Over the past 5 months my crew and I have been remodeling a historical home built in 1926, located in south Florida. This house in particular is a two-story balloon framed home. The home had tons of rotted Dade County pine and since we fully gutted the home that required us to repair studs as needed – which was complete necessary for the condition the structure was in.
This home does not have any sheathing. It is basically wire lath nailed directly to the studs, some sort of paper (looks like newspaper) not tar paper and then plaster/stucco applied over top. The product is extremely durable and where new arched windows are to be installed, we had to reframe the openings with proper headers and studs to bring it up to code. Instead of gutting the exterior walls – since we aren’t allowed to remove per historic board. The architect directed us to counter sink tampons to reattach the old stucco to the new studs. It worked like a charm, but my only issue now is – I’m unsure of how to go about flashing the windows without having to add sheathing because that will leave us with patchy proud looking stucco compared to the rest of the home. Without re-stuccoing the entire house.

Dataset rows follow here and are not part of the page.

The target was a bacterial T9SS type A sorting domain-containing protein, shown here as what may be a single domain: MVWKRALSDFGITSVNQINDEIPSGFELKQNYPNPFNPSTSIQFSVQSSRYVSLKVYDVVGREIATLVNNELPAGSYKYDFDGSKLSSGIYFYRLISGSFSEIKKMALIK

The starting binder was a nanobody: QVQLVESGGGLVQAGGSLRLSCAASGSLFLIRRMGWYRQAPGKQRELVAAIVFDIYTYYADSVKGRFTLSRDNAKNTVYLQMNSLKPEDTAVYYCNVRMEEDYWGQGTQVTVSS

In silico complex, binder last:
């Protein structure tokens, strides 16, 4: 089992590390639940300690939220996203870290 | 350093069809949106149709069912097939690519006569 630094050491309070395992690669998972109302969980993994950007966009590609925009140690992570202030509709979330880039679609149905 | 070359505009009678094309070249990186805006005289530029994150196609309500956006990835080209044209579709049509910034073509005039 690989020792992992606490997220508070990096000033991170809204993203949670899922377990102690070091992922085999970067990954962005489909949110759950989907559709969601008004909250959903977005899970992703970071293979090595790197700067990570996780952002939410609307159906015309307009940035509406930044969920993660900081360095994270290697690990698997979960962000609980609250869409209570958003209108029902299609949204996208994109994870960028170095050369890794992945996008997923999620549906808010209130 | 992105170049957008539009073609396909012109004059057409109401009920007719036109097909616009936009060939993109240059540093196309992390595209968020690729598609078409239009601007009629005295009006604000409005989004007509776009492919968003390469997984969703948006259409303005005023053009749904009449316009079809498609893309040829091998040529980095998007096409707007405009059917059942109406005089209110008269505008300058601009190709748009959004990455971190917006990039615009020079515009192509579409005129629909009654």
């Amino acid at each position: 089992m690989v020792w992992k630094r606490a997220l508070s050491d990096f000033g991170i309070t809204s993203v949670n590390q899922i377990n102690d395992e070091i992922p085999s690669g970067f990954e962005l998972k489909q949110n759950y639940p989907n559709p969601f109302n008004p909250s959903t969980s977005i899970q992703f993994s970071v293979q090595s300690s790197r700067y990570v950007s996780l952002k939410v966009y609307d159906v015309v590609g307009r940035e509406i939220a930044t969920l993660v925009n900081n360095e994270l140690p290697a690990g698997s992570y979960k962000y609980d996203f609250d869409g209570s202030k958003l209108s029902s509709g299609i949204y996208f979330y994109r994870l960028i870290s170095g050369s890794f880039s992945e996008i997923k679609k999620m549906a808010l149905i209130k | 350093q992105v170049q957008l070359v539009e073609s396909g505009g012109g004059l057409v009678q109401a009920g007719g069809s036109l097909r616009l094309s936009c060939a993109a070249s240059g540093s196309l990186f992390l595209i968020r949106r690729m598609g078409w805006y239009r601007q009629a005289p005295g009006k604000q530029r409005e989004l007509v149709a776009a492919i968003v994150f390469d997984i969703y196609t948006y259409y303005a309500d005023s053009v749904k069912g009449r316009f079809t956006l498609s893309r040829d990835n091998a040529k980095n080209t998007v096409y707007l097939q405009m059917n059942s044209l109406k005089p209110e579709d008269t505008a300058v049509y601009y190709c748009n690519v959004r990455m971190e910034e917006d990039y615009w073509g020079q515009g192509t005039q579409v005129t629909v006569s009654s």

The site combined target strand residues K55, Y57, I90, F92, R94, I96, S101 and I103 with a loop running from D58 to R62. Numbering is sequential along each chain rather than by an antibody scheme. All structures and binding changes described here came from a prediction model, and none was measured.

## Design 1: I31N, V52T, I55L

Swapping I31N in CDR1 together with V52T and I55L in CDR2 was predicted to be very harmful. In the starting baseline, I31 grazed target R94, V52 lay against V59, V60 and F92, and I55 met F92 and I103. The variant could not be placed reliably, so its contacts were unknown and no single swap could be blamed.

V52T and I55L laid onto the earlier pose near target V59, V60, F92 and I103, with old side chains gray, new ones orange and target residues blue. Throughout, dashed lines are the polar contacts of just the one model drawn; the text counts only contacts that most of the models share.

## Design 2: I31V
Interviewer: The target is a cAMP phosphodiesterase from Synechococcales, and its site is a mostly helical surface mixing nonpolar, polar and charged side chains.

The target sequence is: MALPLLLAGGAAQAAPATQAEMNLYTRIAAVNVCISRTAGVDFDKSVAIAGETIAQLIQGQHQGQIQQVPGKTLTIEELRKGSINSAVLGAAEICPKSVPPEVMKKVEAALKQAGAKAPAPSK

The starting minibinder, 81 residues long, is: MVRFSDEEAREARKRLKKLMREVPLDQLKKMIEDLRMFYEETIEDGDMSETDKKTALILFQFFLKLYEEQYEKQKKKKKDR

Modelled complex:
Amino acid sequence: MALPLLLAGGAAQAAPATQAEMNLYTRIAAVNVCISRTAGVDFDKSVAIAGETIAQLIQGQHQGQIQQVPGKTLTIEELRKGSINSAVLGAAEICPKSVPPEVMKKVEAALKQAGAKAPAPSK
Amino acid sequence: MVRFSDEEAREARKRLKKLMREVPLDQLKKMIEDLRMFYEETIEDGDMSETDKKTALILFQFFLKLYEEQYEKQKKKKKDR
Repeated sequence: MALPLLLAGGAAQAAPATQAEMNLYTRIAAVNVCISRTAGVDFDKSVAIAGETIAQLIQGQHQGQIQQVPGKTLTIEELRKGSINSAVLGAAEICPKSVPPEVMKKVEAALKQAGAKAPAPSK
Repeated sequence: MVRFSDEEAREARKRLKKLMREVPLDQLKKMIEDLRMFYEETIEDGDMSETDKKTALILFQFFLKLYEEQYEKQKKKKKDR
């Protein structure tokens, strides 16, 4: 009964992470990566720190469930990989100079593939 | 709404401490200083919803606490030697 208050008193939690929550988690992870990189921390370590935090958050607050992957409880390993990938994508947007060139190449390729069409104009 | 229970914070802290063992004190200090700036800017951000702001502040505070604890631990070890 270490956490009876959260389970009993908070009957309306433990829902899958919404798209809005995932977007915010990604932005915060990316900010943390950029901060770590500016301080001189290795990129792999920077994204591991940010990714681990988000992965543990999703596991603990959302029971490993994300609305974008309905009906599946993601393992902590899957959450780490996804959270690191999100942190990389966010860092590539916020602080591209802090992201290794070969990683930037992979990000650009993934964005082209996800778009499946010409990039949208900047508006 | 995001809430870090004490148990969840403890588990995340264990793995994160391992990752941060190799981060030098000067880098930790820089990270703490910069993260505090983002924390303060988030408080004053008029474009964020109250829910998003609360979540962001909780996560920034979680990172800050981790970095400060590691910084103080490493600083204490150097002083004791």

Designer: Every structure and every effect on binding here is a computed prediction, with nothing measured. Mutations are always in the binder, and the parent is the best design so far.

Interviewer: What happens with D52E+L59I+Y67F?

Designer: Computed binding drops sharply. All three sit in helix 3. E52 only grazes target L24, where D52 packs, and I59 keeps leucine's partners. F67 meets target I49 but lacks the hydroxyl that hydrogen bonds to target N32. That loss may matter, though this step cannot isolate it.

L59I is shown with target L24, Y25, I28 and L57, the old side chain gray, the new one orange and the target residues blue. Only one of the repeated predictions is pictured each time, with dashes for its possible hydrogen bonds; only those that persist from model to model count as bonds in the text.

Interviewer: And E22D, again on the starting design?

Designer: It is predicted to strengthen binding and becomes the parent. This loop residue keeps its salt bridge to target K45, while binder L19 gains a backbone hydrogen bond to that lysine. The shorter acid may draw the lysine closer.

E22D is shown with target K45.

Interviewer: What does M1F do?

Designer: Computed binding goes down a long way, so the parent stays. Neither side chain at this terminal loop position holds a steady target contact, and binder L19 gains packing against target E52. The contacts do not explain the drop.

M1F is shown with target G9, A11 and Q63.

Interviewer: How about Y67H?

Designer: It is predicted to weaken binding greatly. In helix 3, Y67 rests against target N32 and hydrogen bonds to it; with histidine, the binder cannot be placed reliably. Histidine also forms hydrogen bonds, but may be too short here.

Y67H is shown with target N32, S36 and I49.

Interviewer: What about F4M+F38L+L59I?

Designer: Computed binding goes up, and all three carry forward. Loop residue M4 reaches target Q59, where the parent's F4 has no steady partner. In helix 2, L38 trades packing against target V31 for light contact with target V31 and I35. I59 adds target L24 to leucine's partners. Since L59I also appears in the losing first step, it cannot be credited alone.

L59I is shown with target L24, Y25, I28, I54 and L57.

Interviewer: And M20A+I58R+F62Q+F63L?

My only thought was to cut back the stucco to the next king or jack stud @ the window openings, tapcon existing stucco to the stud (per architect direction), add 2 layers of felt paper to the exposed studs, flash entire perimeter of window with some sort of weatherproof flashing tape and then apply wire lath, corner beads and stucco accordingly.
the product used in 1920 on this particular house is: national Pittsburg steel fabric.
This is basically a cry out for help and guidance/pointers on this repair. I will attach photos to this thread to better explain my rambling rant.